(Beginning of STUDY MATERIAL)
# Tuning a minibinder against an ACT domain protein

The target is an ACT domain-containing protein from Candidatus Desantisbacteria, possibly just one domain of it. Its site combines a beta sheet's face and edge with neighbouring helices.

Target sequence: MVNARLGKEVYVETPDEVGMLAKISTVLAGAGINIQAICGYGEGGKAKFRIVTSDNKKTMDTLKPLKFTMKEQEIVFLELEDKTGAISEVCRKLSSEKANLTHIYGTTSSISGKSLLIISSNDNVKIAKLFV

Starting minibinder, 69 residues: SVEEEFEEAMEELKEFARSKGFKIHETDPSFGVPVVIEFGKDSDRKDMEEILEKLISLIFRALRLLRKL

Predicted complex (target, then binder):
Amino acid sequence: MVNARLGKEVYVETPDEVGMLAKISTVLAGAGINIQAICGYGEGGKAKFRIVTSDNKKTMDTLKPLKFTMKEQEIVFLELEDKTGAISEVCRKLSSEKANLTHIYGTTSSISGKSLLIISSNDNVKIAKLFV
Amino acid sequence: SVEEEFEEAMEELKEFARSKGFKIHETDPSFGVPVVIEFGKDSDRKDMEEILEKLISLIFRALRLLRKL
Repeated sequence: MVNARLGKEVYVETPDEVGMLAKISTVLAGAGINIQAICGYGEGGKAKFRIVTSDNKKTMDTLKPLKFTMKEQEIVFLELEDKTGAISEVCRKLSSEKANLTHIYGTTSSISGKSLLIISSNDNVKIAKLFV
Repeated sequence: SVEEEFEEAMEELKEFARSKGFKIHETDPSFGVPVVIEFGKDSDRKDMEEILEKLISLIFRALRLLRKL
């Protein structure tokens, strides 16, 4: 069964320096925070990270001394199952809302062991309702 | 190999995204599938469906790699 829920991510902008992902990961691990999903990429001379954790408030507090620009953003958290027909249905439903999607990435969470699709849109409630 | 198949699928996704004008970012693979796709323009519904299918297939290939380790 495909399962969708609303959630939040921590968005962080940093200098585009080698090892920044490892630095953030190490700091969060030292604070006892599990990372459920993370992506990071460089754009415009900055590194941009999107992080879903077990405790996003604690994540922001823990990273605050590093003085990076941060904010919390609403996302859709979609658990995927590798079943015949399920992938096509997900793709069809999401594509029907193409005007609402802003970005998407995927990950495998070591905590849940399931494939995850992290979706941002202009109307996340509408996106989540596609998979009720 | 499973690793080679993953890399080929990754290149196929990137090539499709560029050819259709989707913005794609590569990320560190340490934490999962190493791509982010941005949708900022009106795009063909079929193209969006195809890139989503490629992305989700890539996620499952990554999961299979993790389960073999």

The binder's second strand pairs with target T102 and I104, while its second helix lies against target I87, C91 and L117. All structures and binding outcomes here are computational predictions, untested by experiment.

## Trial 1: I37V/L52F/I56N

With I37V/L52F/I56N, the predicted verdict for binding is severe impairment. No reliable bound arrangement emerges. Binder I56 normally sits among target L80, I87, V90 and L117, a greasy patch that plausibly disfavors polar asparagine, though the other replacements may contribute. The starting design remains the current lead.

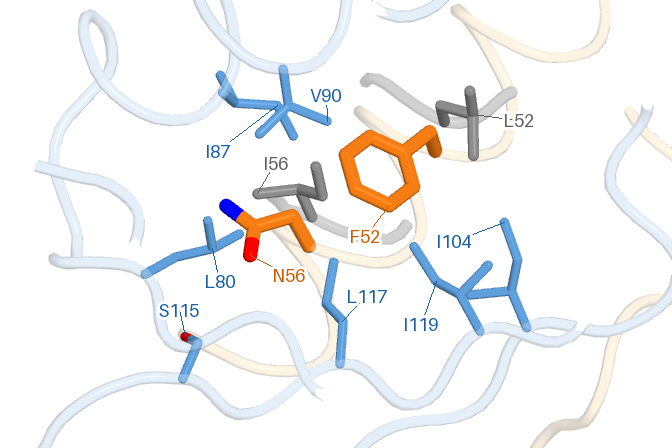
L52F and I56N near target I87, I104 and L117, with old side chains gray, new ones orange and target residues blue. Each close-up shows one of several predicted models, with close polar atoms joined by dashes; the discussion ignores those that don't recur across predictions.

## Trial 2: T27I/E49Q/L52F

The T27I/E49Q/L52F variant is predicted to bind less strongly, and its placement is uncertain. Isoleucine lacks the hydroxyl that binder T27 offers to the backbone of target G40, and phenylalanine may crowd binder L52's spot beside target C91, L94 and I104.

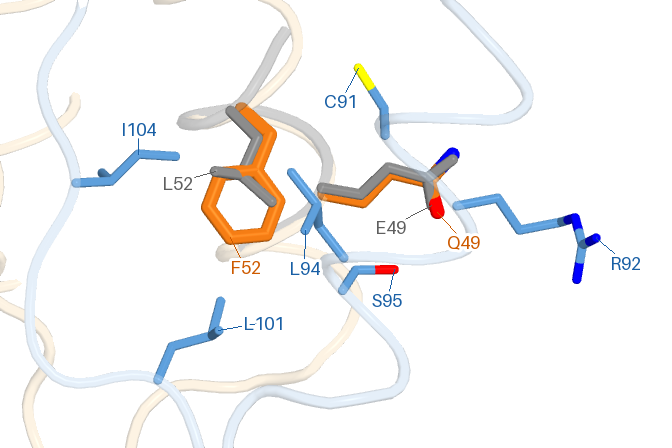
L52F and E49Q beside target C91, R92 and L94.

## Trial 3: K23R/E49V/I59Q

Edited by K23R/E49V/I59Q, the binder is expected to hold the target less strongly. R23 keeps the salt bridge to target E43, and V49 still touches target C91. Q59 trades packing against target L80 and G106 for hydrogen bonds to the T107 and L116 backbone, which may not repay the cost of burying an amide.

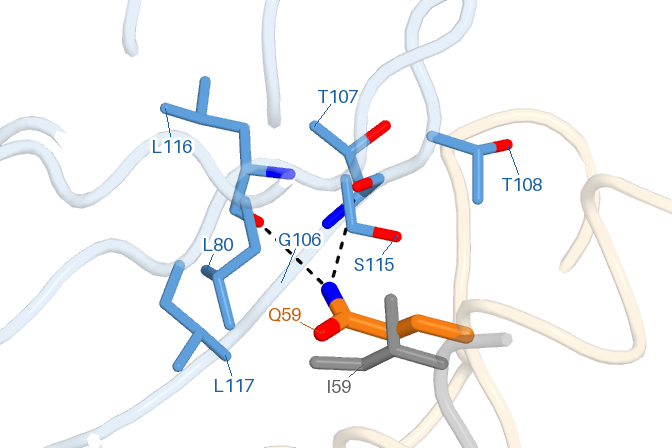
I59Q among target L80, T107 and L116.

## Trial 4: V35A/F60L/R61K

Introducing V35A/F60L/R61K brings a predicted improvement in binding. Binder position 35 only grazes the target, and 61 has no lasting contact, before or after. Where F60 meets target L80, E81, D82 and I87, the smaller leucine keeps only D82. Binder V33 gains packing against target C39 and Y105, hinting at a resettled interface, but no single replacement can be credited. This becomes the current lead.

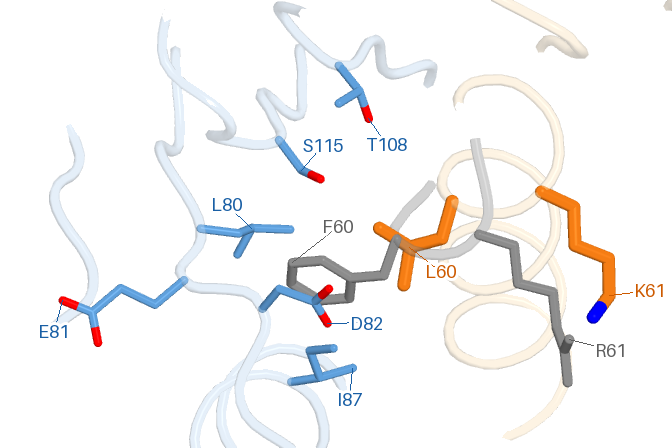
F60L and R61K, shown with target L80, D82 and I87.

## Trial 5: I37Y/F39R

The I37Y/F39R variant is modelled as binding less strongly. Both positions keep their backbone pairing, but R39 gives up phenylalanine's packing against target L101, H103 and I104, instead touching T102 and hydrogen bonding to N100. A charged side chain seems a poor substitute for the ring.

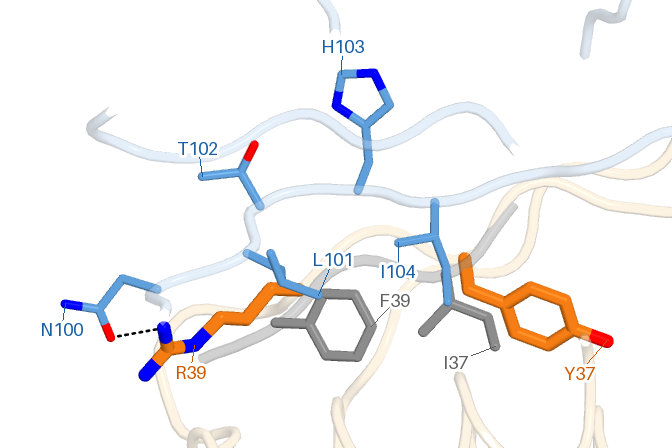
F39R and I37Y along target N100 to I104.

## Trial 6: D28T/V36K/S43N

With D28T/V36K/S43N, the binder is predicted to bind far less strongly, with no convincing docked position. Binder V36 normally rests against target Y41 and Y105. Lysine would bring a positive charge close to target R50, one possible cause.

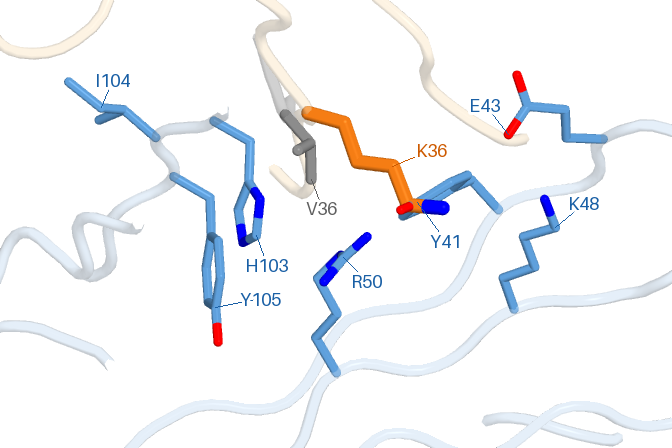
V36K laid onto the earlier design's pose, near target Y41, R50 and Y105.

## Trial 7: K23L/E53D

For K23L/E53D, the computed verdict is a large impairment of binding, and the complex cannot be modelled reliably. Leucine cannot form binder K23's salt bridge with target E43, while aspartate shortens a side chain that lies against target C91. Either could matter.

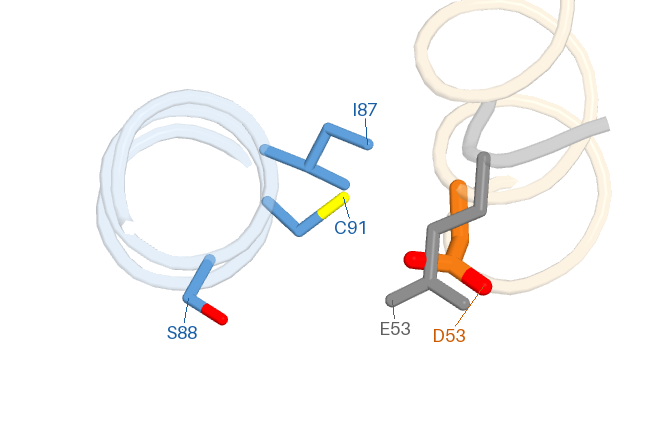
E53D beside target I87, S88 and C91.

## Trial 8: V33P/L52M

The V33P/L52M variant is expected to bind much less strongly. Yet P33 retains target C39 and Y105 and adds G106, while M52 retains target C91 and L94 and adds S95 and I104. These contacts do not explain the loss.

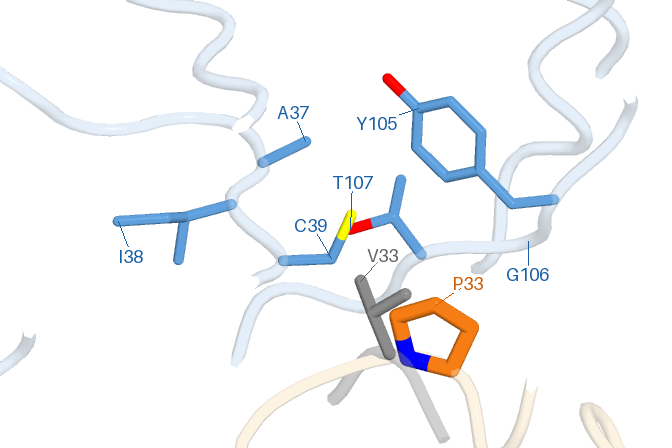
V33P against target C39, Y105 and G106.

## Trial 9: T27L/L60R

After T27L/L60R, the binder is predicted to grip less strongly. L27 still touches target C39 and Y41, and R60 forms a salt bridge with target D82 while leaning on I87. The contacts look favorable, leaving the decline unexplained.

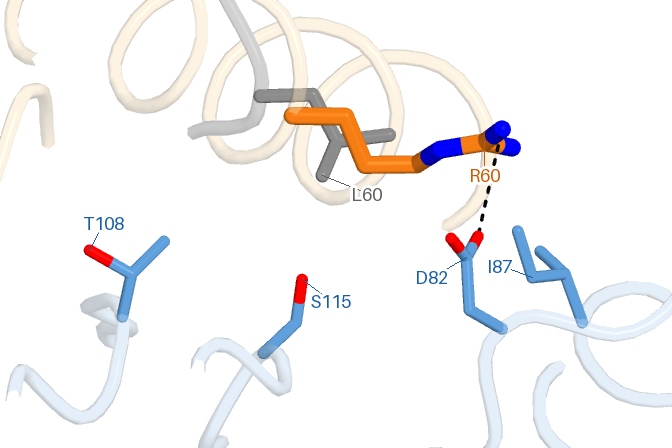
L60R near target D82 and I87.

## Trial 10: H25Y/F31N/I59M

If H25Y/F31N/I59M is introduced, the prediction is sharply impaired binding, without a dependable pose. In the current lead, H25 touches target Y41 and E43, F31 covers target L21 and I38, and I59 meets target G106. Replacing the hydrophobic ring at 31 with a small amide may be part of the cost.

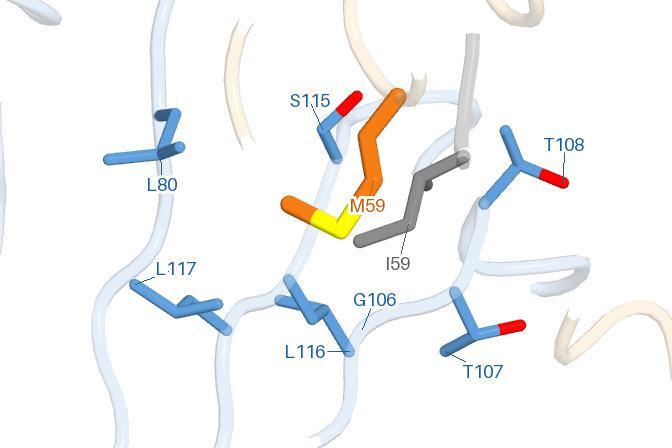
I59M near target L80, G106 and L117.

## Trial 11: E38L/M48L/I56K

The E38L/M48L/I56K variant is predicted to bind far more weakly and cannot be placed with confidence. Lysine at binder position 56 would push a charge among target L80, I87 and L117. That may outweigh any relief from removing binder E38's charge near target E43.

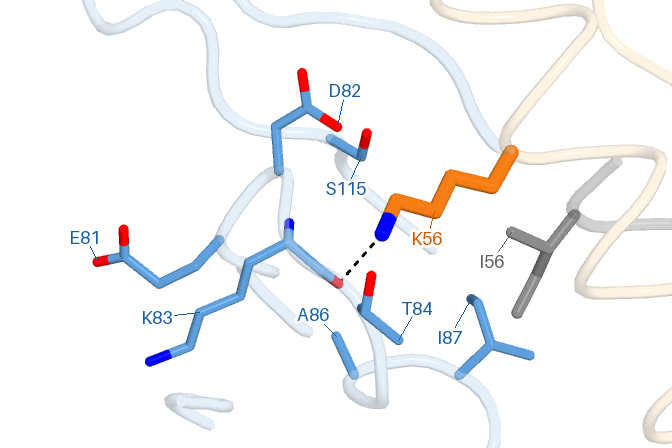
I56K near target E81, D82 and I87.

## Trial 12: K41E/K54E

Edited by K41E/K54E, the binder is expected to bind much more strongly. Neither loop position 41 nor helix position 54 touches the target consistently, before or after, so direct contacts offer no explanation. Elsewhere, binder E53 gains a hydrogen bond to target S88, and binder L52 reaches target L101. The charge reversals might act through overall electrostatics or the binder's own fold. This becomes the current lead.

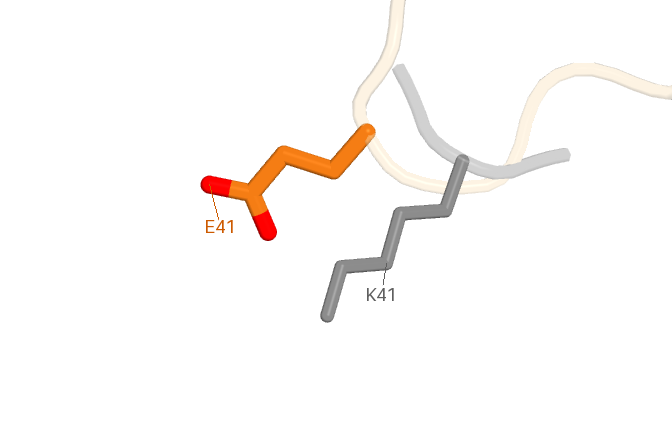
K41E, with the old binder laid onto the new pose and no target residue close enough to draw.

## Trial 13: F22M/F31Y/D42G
(End of STUDY MATERIAL)
- **WORK INSTRUCTIONS**
Whenever the word "domain" occurs in a line of the listing above, return that line.

- **EXERCISE ANSWER**
# Tuning a minibinder against an ACT domain protein
The target is an ACT domain-containing protein from Candidatus Desantisbacteria, possibly just one domain of it. Its site combines a beta sheet's face and edge with neighbouring helices.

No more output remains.